第48页

“倘若家中事务样样都要阿沈来打理……以阿沈的身体来看,恐怕不出三年,阿沈就会玉殒香消。”

“当然,这对盛公子来说也未必是件坏事——到时候再娶上几房娇妻美妾,逢年过节写几首酸诗悼念悼念阿沈,如此,旁人自然夸盛公子情深意重,盛公子也能坐拥齐人之福,不是么?”

说着季松端起酒杯一饮而尽,复又提着酒壶给自己倒了一杯酒,直到酒面上的泡沫渐渐消去了,季松才又看向盛羽:“盛公子对阿沈情真意切,到底是为了沈家的财力,还是为了让阿沈吃苦受罪?”

“倘若盛公子的情意只能让人吃苦……谁被盛公子爱慕上,那还真是上辈子造了大孽。”

盛羽被季松说得哑口无言,许久后才又慢慢坐了下去。他道:“沈姑娘绝非嫌贫爱富之人,季公子没必要用这些话来搪塞我。”

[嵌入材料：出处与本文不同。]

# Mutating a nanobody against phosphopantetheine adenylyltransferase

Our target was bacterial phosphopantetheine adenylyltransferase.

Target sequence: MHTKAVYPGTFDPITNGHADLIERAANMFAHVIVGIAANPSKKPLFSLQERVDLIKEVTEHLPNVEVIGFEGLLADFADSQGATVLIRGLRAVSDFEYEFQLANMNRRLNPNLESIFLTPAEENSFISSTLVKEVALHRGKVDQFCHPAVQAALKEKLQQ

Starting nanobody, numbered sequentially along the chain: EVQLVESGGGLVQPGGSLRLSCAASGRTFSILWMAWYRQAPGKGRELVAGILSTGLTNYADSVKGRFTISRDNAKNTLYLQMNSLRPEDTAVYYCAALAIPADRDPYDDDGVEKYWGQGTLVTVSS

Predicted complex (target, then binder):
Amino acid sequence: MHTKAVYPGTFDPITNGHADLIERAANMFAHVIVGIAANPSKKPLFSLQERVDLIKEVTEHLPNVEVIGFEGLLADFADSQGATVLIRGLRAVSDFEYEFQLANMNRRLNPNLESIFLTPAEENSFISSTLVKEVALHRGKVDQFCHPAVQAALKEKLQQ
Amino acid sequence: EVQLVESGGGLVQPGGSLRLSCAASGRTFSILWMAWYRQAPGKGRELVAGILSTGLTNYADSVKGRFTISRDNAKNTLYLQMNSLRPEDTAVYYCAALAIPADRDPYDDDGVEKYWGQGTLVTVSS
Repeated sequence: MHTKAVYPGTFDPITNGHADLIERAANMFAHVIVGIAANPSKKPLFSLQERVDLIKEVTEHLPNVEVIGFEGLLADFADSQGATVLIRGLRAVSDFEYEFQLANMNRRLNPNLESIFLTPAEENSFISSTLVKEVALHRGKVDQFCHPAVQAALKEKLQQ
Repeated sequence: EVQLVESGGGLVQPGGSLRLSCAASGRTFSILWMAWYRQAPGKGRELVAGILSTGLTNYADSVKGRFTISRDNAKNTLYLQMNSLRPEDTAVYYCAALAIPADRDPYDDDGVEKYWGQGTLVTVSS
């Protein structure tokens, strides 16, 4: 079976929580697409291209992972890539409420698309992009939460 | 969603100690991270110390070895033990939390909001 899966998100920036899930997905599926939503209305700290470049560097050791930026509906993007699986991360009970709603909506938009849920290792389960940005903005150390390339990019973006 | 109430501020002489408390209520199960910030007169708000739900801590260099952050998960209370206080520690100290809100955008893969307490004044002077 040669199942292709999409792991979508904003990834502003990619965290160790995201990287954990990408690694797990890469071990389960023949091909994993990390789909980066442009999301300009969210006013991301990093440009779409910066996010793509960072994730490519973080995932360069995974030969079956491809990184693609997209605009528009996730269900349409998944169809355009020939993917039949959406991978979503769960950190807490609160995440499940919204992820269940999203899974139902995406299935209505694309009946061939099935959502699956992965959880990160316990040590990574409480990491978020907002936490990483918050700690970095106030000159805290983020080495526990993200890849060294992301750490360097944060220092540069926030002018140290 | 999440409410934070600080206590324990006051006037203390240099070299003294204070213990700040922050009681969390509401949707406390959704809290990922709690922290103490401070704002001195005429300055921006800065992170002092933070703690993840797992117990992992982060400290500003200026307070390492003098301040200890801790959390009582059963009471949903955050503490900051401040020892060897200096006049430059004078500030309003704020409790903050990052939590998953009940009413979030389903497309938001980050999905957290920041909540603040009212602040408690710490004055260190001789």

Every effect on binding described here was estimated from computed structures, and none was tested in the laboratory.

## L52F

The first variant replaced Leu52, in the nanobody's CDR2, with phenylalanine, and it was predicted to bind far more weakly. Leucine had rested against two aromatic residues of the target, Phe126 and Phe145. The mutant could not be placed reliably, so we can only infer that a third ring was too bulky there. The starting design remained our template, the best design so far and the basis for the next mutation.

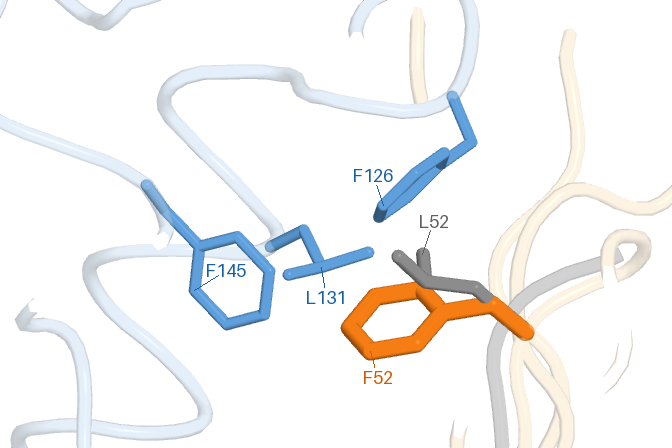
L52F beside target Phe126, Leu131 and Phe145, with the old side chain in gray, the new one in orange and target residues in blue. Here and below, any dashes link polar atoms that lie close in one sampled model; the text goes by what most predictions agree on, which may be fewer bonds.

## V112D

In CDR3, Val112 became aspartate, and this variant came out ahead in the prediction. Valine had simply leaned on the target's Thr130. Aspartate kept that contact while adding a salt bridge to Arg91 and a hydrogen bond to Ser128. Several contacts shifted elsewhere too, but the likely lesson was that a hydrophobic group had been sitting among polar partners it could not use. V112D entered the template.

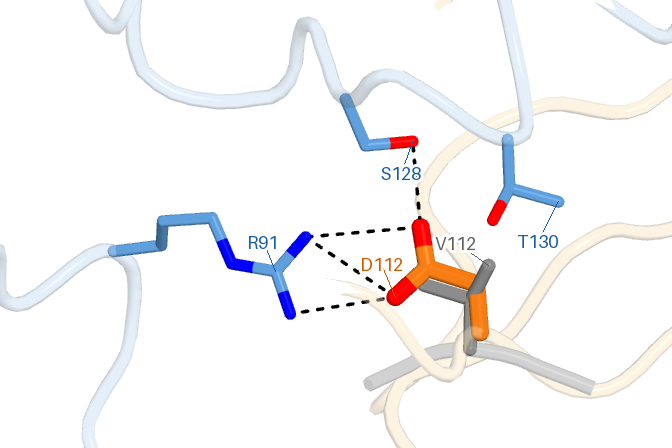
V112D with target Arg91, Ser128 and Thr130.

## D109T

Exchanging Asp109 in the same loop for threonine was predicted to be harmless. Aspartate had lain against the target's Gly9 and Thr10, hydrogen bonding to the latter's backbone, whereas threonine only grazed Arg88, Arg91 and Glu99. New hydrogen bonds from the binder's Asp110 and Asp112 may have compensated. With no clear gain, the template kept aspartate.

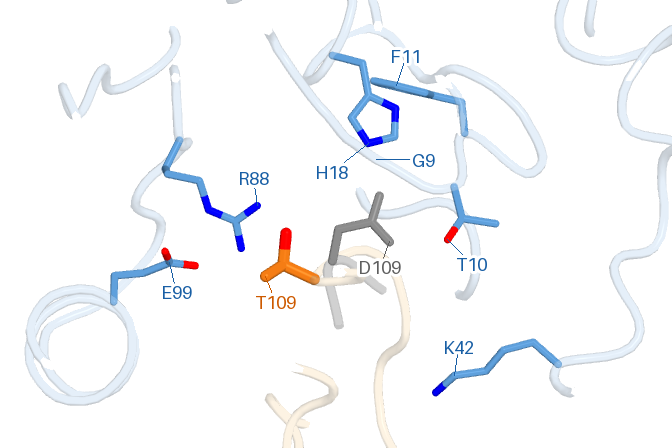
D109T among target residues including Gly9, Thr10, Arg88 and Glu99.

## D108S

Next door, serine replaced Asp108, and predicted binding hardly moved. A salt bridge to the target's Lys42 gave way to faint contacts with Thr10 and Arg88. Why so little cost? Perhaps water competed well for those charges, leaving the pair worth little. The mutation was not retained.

季松忍不住笑出声来。他瞧了眼饭菜,拿起筷子夹了一筷子银苗到嘴里。

银苗是还没长成的嫩藕,不过指头粗细,又脆又嫩,嚼起来咔嚓作响,他夫人平日里很是喜爱;只是吃饭时弄出动静来实在不雅观,因此他夫人每每瞧着银苗纠结不已。季松看出苗头来,自己先夹了一筷子大吃大嚼起来,又夹了一筷子塞到她嘴里,逼她嚼得咔嚓作响,他夫人才慢慢当着他的面吃这道菜。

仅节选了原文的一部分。